For the first time, scientists have shown that a major protein acts as a direct block in multiple stages of DNA replication, improving our understanding of how cancer develops. 

Researchers studied the fundamental mechanics of DNA replication in yeast, particularly looking at the role of telomeres. By studying DNA replication in a test tube, the team found that an essential protein can block multiple levels of the accurate copying of DNA, which is known to contribute to the development of cancer. Telomeres are short, repetitive sequences of DNA found at the end of chromosomes. Healthy, normal cell division is carefully controlled and telomeres have an important function, acting like a protective cap during each cell division. Without telomeres, our DNA would degrade with each cell cycle, subsequently becoming unstable with increased chance of developing cancerous mutations. 

Unpicking the processes of DNA replication

By using an existing test tube model developed for budding yeast, scientists at The Institute of Cancer Research, London and the Francis Crick Institute were able to unpick the underlying processes of DNA replication in detail.

The study showed that the major telomere binding protein, Rap1, and not telomere DNA itself, mostly inhibits accurate DNA replication and it does this on multiple fronts.
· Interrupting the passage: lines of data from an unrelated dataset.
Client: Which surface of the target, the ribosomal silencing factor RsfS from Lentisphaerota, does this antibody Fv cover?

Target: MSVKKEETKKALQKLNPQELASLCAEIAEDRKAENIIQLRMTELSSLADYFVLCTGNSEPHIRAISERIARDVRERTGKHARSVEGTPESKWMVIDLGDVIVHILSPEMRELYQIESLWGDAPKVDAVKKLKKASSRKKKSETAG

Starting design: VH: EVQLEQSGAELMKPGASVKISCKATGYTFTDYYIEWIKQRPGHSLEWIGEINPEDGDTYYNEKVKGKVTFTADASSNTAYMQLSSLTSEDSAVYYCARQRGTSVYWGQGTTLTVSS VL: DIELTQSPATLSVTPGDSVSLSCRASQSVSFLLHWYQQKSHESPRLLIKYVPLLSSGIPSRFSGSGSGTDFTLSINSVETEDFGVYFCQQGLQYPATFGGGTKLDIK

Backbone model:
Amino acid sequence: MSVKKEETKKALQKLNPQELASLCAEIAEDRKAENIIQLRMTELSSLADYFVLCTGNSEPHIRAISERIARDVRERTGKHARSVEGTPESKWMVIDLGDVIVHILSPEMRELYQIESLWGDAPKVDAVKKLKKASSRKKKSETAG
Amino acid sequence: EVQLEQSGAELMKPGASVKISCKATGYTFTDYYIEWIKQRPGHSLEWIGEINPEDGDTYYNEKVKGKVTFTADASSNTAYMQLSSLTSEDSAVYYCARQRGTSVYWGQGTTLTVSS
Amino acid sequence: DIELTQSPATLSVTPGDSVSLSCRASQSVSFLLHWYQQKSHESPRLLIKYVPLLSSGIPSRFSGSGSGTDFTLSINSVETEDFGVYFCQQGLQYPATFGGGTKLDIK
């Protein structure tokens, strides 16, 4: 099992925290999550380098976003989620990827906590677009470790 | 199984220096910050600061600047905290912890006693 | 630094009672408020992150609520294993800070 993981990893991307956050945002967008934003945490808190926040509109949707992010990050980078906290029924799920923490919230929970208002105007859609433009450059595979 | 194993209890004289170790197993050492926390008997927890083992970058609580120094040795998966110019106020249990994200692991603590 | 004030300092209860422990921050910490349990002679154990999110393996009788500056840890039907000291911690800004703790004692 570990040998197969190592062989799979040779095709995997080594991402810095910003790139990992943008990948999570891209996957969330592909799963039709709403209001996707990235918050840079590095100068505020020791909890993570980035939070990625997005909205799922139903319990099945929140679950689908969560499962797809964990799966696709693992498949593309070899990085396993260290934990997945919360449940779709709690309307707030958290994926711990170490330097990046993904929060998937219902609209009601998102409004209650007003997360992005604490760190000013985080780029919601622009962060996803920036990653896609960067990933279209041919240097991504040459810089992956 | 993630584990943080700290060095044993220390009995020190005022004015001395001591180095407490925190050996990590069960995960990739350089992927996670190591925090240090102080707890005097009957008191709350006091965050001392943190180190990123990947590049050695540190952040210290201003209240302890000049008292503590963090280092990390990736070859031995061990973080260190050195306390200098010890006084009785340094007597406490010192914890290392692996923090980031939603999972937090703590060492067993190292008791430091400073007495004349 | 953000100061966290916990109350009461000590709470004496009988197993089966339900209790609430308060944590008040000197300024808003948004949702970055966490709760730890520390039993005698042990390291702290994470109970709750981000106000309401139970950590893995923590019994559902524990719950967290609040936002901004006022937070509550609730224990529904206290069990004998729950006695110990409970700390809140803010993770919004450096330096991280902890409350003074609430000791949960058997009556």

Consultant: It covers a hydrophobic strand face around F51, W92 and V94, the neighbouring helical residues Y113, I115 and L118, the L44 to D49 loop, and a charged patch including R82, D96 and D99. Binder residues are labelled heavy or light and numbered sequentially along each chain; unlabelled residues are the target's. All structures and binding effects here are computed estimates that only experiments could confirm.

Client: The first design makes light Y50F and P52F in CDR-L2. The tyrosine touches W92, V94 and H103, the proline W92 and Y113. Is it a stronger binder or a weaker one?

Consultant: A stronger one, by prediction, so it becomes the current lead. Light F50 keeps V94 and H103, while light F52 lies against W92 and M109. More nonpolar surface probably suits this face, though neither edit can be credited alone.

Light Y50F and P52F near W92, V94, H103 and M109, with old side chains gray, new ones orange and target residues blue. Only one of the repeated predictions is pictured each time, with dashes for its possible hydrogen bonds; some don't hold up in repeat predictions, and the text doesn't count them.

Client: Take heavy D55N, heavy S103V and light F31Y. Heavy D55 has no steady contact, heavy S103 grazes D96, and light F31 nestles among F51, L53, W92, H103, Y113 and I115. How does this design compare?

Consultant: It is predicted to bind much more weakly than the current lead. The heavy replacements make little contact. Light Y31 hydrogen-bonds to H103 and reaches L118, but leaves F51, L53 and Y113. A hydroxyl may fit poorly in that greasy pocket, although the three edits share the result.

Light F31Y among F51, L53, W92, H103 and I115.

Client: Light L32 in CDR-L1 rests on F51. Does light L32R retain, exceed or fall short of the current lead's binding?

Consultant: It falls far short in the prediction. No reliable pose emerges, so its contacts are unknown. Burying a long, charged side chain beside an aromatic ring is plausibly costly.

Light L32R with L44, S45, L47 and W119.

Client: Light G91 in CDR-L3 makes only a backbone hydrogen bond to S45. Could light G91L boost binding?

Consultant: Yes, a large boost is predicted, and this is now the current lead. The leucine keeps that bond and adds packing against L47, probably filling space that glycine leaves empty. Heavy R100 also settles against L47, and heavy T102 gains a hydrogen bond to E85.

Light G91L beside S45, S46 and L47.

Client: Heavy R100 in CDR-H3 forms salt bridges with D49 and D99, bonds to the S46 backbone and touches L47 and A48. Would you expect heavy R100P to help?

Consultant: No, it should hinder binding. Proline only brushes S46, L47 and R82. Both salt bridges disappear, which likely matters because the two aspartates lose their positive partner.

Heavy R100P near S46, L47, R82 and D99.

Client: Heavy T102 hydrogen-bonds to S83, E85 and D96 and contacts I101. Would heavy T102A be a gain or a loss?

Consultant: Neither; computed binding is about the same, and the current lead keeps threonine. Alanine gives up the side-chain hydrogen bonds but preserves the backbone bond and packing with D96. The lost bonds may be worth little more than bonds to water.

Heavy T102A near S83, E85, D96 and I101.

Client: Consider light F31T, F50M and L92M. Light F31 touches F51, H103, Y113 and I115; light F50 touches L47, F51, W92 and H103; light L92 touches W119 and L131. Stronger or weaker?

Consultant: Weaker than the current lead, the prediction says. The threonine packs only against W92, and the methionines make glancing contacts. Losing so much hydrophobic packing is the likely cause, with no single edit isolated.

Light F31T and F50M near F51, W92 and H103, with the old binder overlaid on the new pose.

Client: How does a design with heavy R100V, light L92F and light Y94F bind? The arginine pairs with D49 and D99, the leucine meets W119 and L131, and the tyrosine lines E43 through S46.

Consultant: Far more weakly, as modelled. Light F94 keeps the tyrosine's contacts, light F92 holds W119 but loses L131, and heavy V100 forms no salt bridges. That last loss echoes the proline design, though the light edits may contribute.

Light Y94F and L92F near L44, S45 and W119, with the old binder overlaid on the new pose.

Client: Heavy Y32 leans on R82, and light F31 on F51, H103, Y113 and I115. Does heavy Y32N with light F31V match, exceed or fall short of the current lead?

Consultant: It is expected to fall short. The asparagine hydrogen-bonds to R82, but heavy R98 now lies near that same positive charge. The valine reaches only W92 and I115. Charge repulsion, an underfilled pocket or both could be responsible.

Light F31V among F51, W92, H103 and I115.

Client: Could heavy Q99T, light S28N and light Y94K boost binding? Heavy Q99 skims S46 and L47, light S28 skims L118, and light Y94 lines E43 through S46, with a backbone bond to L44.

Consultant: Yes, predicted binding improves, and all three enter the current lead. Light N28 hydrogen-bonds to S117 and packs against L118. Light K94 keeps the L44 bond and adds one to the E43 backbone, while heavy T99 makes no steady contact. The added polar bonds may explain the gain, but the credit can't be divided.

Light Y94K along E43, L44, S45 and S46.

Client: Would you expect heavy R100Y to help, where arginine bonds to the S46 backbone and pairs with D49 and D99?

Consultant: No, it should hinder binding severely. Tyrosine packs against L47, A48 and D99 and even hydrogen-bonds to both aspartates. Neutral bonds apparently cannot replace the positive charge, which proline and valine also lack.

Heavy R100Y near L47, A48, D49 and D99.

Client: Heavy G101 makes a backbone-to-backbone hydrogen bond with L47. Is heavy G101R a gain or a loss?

If DNA is not replicated accurately, this can lead to genomic instability, a contributing cause of cancer development. By studying a pure test tube system, the scientists saw that telomere DNA alone did not strongly affect DNA replication. By adding Rap1 to this system, however, they saw a very strong effect. The research is published in the journal Nucleic Acids Research and funded by a Cancer Research UK Career Development Award, the Francis Crick Institute, Wellcome, and the European Research Council (ERC).

Historically, researchers used this budding yeast system as a template to understand standard DNA processes. The use of this system in understanding the role of telomeres in DNA replication represents an important basis for the ICR’s research into fundamental cancer biology. Scientists at the ICR can now build on this study to understand the molecular detail of how telomeres are successfully inherited during each cell division cycle. 

Next steps

Now that scientists have used the system to understand the role of telomeres in budding yeast DNA replication, they now hope to develop this insight to understand how telomeres work in human cells.  
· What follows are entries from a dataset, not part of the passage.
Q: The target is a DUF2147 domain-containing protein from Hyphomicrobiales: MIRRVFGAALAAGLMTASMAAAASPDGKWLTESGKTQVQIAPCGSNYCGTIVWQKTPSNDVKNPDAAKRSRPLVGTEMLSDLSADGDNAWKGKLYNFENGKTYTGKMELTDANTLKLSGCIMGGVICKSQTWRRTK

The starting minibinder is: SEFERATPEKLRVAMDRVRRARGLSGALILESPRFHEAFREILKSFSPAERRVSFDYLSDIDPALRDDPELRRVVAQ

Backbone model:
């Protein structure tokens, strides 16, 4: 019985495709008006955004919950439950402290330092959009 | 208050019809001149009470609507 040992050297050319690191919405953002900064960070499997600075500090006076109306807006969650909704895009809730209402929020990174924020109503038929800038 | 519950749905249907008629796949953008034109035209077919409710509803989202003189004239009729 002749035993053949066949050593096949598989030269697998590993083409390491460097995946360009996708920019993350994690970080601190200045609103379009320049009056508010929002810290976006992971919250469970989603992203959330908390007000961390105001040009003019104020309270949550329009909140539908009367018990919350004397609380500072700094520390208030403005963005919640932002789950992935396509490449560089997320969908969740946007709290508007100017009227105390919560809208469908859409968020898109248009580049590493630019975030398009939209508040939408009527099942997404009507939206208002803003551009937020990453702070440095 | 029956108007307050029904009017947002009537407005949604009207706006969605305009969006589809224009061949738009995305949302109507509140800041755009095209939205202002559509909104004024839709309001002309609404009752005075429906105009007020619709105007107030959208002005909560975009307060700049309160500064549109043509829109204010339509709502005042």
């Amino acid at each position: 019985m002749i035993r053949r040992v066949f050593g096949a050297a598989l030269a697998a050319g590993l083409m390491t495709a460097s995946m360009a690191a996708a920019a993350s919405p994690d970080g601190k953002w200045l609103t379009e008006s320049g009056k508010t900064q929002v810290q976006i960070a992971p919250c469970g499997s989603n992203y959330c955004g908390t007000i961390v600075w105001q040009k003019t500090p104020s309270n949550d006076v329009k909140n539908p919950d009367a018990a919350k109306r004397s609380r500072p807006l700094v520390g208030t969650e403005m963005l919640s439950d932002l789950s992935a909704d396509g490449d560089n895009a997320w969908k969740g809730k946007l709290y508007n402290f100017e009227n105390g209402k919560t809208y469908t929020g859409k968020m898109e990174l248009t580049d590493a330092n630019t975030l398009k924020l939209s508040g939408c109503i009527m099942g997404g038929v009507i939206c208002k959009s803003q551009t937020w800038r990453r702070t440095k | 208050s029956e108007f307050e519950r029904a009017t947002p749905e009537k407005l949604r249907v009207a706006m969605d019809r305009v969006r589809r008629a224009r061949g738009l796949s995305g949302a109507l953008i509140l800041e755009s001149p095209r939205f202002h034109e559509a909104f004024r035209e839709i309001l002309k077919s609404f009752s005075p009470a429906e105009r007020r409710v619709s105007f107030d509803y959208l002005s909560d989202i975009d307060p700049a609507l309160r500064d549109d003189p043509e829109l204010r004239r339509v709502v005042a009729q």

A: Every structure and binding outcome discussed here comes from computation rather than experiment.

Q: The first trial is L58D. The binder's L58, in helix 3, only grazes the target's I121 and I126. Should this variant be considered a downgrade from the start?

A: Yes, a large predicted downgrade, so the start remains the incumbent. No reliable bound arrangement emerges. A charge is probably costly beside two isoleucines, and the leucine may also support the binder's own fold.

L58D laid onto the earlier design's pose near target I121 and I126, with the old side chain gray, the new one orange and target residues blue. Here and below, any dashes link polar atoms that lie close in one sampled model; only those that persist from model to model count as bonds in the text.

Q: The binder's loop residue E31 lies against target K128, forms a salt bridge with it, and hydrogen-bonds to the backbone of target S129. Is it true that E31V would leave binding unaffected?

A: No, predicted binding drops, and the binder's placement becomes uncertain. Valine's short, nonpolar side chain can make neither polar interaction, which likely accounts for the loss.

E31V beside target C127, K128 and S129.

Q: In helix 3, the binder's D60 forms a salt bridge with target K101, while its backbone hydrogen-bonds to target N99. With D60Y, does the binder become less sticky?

Dr. Max Douglas, Telomere Biology Team Leader at The Institute of Cancer Research, London and one of the authors of the study, said:

“Telomeres are completely intertwined with the development and progression of cancer at multiple levels. If you fail to copy telomeres, you can end up losing them from the ends of the chromosomes. This drives genome instability, which is a major cause of cancer.

“We found that telomere DNA has no real effect, or a very weak effect on DNA replication. Proteins have a strong effect and they are affecting multiple, separate events during the replication process. This is specifically a problem on the lagging strand. Longer term, this should help us understand how telomeres can become lost during DNA replication, which in human cells can drive a cell towards becoming cancerous.”